DIRECT LIFT CONTROL USING DISTRIBUTED AERODYNAMIC BLEED

摘要

A novel approach to aerodynamic control for maneuvering and landing of carrier-based, fixed wing aircraft in the ship's wind field by augmenting the aircraft's conventional electromechanical control surfaces for direct lift control is investigated in wind tunnel experiments. The aerodynamic loads on the lifting surfaces are controlled using distributed air bleed that is driven through the surfaces by the pressure differences in flight (e.g., between and across the pressure and suction surfaces of the wing), and is regulated by low-power, surface-integrated louver valves for improved temporal response and reduced actuation requirements in comparison to conventional control.

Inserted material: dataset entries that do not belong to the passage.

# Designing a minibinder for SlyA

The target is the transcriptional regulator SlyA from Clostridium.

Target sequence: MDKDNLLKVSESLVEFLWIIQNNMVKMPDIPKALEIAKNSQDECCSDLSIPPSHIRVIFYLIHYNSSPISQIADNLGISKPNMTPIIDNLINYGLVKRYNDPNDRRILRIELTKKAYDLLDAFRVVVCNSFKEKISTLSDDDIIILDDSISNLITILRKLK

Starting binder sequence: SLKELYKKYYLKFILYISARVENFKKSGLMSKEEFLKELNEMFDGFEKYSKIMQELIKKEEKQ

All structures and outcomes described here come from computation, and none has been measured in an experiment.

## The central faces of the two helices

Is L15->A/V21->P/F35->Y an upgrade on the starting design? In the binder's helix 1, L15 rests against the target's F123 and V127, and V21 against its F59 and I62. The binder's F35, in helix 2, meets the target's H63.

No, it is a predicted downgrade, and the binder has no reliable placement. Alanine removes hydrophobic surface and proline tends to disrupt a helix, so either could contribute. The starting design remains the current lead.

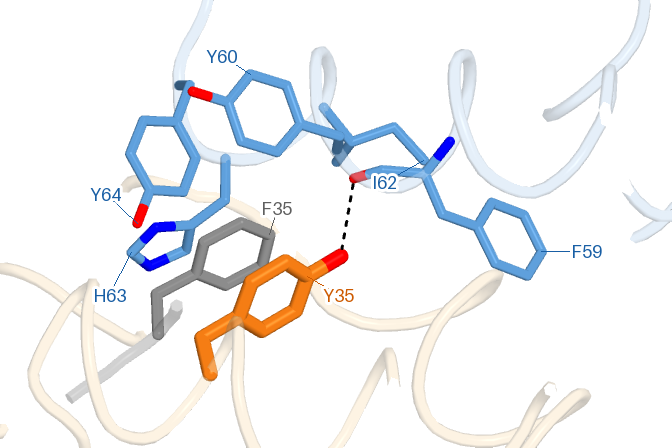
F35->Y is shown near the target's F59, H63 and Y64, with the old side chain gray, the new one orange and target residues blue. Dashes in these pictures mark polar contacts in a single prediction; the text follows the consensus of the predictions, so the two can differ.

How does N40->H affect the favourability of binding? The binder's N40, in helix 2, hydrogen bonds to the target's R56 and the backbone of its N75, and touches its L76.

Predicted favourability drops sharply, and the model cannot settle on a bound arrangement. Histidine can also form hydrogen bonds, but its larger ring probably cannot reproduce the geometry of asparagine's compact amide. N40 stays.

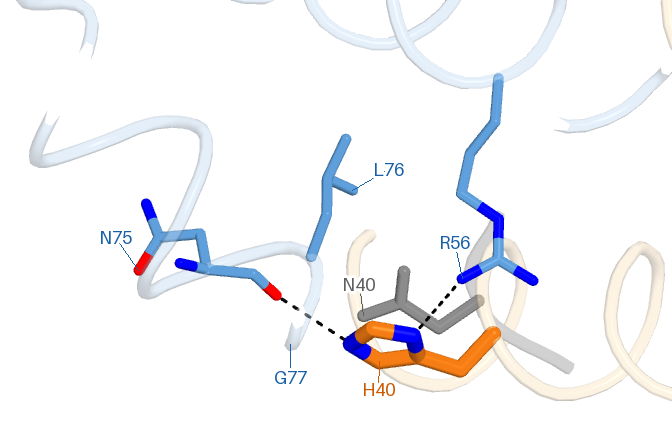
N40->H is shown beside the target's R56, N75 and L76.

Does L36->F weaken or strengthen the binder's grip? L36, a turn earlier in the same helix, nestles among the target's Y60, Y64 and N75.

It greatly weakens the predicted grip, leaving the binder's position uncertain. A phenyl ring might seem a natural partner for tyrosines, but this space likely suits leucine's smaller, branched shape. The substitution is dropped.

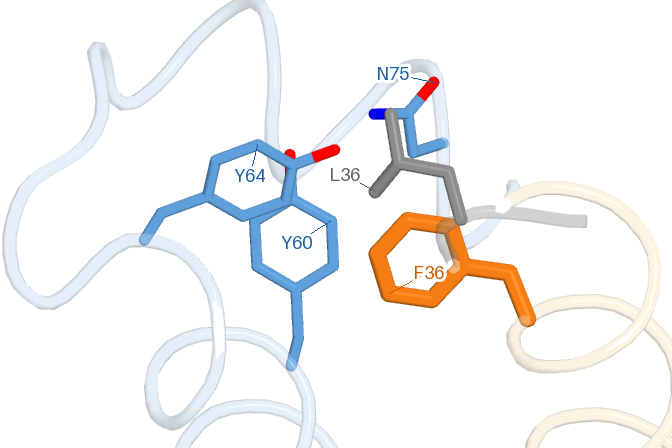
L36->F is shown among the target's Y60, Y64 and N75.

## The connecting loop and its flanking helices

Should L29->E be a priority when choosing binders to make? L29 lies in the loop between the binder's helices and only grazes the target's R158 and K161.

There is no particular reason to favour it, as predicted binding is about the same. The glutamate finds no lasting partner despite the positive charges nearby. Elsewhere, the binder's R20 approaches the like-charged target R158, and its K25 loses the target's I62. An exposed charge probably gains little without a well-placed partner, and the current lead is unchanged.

The present experiments utilize distributed bleed on a representative 3-D wing model (Re = 7.6·10~5). Bleed flow is driven through independent spanwise arrays of slots in the vicinity of the root, mid-span and wingtip (each 4% open area). It is shown that, depending on operating conditions, the bleed leads to a lift reduction or increase of up to 28% and 11%, respectively, with minimal change in pitching moment. Stereo PIV measurements in the model's near wake show the effects of bleed on the distribution of streamwise vorticity and the tip vortex and yield the variation of spanwise loading which corroborates the global load measurements.